I had an extensive Silverlight and WPF background by that time, so I still don't quite know why so many developers seemed to have a problem with it. I also did a lot of "convert this screen from WPF to Silverlight" and "now convert it back to WPF" that at the time I also didn't see why so many people were complaining about updating XAML from WP7's Silverlight XAML to WP8's UWP XAML. XAML is XAML. XAML is just stupid, ugly XML. Most of the work is updating XML namespaces, which can be automated with XML tools. Assuming you've used a pattern like data-binding or "MVVM" you shouldn't have much business logic to change between XAML versions, was my opinion at the time. As an Enterprise developer having done a ton of that as company winds shifted and more apps needed to be Silverlight one month and others WPF, depending on shifting winds/moon phases and "we want to just HTTP deploy only now" and "how easy can you embed this in VB6 without going crazy".

  • > I had an extensive Silverlight and WPF background by that time, so I still don't quite know why so many developers seemed to have a problem with it.

    Money on app stores is made by games. In addition to being rewritten in C# games in Silverlight had to wrap Silverlight primitives - there was no DirectX or GL ES equivalent API. There were even quite wacky workarounds for this on built in components (like render tiles to textures from some linked in C++, which are then used by Silverlight) but weren't great for anyone.

    The result of this was WP7 was an island, and one which had no commercial proof of worth until it was too late. We would all be better off had WP been and stayed viable.

    • Relatedly, XAML shares enough low level primitives with DirectX [0] that the interop story was always meant to be smoother and it is something of a shame that it has never been particularly smooth.

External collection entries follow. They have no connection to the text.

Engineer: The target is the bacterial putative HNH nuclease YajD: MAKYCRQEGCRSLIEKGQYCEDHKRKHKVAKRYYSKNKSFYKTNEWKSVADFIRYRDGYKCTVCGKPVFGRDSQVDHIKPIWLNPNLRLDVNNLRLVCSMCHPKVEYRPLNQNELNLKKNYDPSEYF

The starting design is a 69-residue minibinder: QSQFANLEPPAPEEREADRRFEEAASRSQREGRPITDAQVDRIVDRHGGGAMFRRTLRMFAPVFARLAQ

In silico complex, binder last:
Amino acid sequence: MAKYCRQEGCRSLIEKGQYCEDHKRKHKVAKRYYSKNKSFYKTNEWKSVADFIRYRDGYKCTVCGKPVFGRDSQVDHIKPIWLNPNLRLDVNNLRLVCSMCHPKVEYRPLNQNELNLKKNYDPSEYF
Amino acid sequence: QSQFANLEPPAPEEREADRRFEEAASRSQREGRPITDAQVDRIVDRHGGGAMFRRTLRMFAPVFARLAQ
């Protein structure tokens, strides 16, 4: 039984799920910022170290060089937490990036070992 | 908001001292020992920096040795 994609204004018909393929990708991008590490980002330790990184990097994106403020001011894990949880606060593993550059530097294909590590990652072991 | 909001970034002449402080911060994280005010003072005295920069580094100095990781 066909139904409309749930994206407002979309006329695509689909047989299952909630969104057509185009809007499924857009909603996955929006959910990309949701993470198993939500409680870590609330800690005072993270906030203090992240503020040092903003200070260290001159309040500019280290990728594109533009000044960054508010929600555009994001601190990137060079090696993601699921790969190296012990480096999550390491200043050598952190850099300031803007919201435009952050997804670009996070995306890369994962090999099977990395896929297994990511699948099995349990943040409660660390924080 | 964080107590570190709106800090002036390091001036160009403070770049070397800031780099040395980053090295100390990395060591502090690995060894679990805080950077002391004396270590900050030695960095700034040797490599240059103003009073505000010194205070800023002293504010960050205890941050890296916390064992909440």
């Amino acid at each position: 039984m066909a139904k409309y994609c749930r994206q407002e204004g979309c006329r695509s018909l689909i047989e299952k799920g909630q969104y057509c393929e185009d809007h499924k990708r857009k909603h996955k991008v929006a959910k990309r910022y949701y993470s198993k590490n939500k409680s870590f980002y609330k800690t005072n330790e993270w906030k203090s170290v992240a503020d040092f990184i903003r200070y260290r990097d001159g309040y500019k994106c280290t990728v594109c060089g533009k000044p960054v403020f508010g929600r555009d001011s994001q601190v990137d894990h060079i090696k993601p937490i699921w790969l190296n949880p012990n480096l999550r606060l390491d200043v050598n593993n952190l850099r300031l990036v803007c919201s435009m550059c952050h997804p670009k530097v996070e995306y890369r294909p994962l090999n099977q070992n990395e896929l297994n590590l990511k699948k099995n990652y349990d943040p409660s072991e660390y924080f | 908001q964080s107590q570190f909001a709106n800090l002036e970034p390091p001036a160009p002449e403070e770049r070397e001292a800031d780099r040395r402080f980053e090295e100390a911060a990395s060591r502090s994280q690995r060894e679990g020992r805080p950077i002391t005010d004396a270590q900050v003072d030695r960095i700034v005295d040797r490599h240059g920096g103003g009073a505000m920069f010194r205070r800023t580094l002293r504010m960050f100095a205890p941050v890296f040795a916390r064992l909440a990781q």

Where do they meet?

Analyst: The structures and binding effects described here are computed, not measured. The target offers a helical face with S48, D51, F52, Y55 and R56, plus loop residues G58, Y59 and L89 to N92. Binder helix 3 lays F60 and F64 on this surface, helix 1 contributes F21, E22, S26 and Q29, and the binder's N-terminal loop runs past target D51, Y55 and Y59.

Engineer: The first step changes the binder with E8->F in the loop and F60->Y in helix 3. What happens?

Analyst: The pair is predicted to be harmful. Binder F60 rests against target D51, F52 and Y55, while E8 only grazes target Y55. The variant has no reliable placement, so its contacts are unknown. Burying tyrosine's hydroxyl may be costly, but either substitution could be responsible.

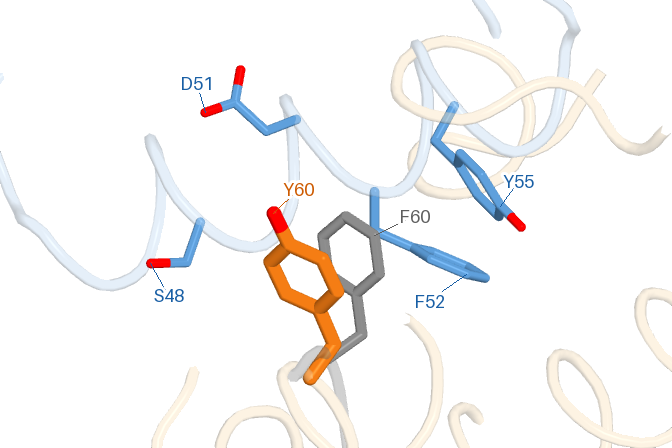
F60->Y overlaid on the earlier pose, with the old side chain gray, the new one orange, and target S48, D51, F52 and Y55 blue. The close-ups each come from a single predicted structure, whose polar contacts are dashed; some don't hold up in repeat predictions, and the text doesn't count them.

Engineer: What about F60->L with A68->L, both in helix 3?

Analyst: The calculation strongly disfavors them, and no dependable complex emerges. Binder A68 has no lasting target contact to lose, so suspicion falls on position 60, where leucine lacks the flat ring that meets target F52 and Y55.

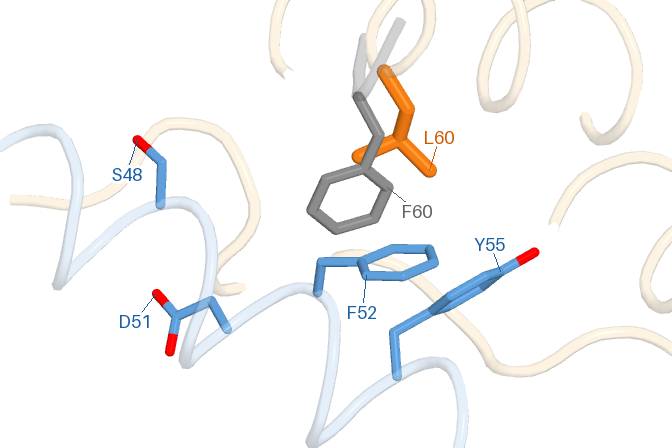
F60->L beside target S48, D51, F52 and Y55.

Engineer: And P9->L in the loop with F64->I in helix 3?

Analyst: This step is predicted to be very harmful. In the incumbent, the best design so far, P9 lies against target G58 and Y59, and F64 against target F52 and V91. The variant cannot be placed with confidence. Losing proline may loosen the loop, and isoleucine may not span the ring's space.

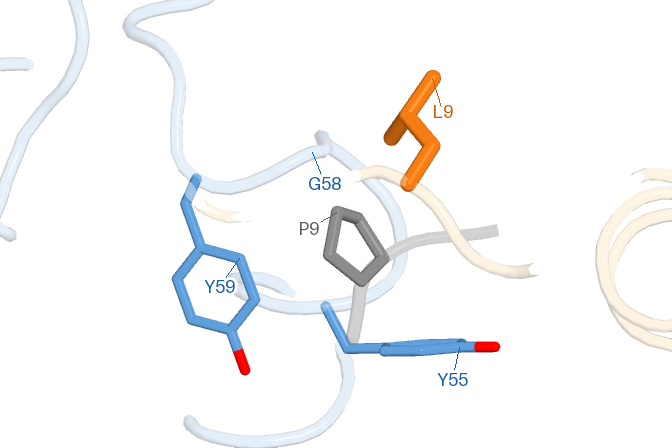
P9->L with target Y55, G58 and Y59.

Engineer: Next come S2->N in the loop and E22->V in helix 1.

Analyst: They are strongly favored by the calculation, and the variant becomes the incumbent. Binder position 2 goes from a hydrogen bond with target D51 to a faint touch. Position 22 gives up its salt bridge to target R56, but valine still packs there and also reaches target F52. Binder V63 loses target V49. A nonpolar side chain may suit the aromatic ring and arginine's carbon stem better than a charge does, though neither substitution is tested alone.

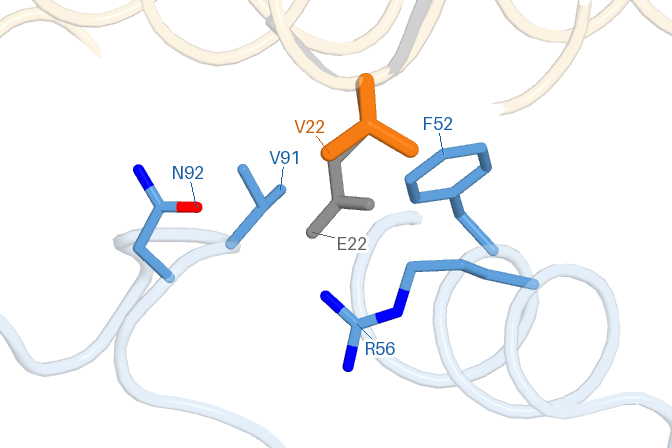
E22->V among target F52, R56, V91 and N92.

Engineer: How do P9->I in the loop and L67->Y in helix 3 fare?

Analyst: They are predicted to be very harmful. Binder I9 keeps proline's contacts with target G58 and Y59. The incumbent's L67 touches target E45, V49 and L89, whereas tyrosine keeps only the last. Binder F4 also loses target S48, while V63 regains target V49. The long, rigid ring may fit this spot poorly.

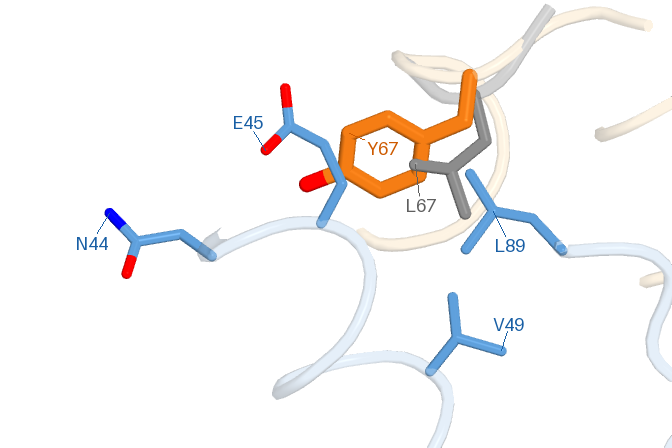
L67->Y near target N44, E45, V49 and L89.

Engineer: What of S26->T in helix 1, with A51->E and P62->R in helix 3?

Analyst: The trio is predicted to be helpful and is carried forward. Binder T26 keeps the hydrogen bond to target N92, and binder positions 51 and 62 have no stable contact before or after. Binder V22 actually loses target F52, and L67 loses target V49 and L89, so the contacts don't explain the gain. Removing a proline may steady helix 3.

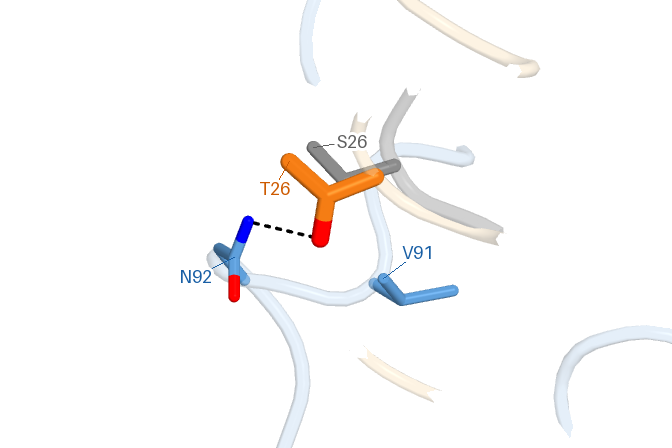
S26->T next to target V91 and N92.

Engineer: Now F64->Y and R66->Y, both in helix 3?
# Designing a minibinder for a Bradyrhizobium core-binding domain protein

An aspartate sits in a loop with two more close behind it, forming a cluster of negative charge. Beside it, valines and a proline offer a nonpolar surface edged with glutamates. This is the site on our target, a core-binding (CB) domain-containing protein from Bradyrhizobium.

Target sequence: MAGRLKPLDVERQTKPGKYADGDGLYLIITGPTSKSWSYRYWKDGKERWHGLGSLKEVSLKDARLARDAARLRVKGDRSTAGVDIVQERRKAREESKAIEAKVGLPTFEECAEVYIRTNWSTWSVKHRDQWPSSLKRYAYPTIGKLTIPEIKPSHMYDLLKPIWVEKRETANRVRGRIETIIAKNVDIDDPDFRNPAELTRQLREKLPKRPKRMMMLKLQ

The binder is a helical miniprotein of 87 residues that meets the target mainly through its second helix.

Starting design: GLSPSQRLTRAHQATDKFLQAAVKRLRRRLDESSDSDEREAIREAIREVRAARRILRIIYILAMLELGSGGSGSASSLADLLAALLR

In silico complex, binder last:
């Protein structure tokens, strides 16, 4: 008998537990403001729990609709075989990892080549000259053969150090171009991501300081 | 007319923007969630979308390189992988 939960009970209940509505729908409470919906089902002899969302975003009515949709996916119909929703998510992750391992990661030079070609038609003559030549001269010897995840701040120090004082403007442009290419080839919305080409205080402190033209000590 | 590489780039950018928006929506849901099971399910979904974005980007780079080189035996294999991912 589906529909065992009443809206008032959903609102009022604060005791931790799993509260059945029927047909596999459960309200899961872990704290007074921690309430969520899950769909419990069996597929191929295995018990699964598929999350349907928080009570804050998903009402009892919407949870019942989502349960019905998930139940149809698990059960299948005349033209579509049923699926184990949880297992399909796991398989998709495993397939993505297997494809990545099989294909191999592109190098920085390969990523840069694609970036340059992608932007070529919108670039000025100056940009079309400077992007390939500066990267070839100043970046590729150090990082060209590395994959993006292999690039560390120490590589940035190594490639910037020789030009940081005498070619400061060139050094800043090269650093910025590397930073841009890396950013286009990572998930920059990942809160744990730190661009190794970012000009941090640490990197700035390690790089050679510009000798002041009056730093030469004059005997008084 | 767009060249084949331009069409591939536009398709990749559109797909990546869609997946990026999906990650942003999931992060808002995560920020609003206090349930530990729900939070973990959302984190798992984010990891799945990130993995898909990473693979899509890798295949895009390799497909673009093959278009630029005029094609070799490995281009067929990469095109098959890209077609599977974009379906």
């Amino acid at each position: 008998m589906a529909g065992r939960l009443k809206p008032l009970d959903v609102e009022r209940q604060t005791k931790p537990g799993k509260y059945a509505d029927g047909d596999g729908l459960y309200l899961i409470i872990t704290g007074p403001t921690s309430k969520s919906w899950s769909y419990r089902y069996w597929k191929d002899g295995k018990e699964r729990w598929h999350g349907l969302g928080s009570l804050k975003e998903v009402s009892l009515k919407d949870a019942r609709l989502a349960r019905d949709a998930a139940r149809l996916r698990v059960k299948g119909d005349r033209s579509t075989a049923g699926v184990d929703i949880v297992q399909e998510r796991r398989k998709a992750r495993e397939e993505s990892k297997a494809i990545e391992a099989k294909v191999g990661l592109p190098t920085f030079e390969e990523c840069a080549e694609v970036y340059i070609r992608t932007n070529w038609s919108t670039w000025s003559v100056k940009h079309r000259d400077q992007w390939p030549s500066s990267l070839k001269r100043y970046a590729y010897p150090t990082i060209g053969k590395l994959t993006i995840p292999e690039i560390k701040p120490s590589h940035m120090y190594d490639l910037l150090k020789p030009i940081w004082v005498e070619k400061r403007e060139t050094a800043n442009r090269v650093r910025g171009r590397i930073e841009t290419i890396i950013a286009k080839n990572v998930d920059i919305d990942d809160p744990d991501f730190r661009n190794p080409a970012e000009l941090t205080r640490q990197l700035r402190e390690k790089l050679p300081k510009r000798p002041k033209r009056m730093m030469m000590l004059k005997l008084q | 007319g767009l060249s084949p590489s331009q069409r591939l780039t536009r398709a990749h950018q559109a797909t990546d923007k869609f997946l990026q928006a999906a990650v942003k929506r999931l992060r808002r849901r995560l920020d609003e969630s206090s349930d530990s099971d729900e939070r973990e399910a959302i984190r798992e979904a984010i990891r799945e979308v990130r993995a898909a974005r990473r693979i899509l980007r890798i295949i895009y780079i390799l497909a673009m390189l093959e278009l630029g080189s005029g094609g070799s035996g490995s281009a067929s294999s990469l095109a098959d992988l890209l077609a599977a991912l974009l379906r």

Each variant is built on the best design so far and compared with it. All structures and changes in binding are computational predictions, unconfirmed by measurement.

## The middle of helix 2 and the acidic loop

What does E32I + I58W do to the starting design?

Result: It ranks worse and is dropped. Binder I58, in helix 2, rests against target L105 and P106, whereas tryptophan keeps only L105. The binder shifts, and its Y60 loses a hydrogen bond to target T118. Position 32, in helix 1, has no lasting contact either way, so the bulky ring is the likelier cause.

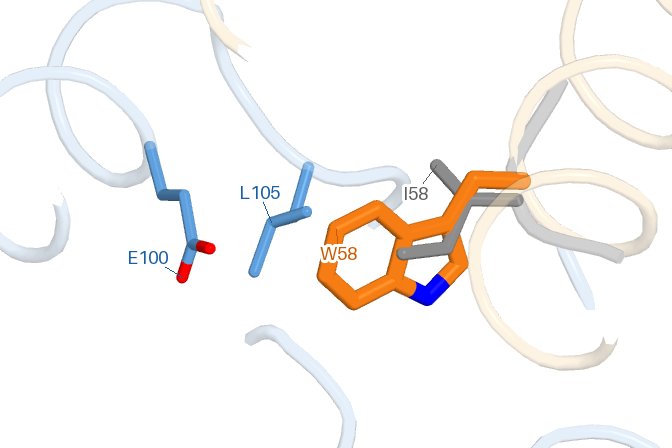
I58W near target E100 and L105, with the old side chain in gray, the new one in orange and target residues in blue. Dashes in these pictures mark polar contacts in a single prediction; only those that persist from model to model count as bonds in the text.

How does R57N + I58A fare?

      It was a massive lost opportunity in UWP that DirectX never released proper, first-party WinRT components. It's still almost criminally weird that DirectX still prefers ancient COM to WinRT. I partly understand it from a backwards compatibility perspective of support old games for the longest amount of time to not just move DirectX entirely to WinRT components, but WinRT was built for forward compatibility from COM and there are and have been Windows APIs with both COM and WinRT projections.

      Some of it just seems stubbornness that DirectX isn't directly usable from WinRT (and/or that "second party" projects like XNA were murdered). Certainly another thing to add to the list of why Windows Phone 7/8/10 all failed to have half the catalog of games that other systems had. (There was some DirectX in 8 and 10, but only for C++ apps. It should have played way more ball with WPF and in languages like C#.)

      [0] Far more than it shares with Win32, which is partly why some die hard Win32 programmers have always disliked XAML.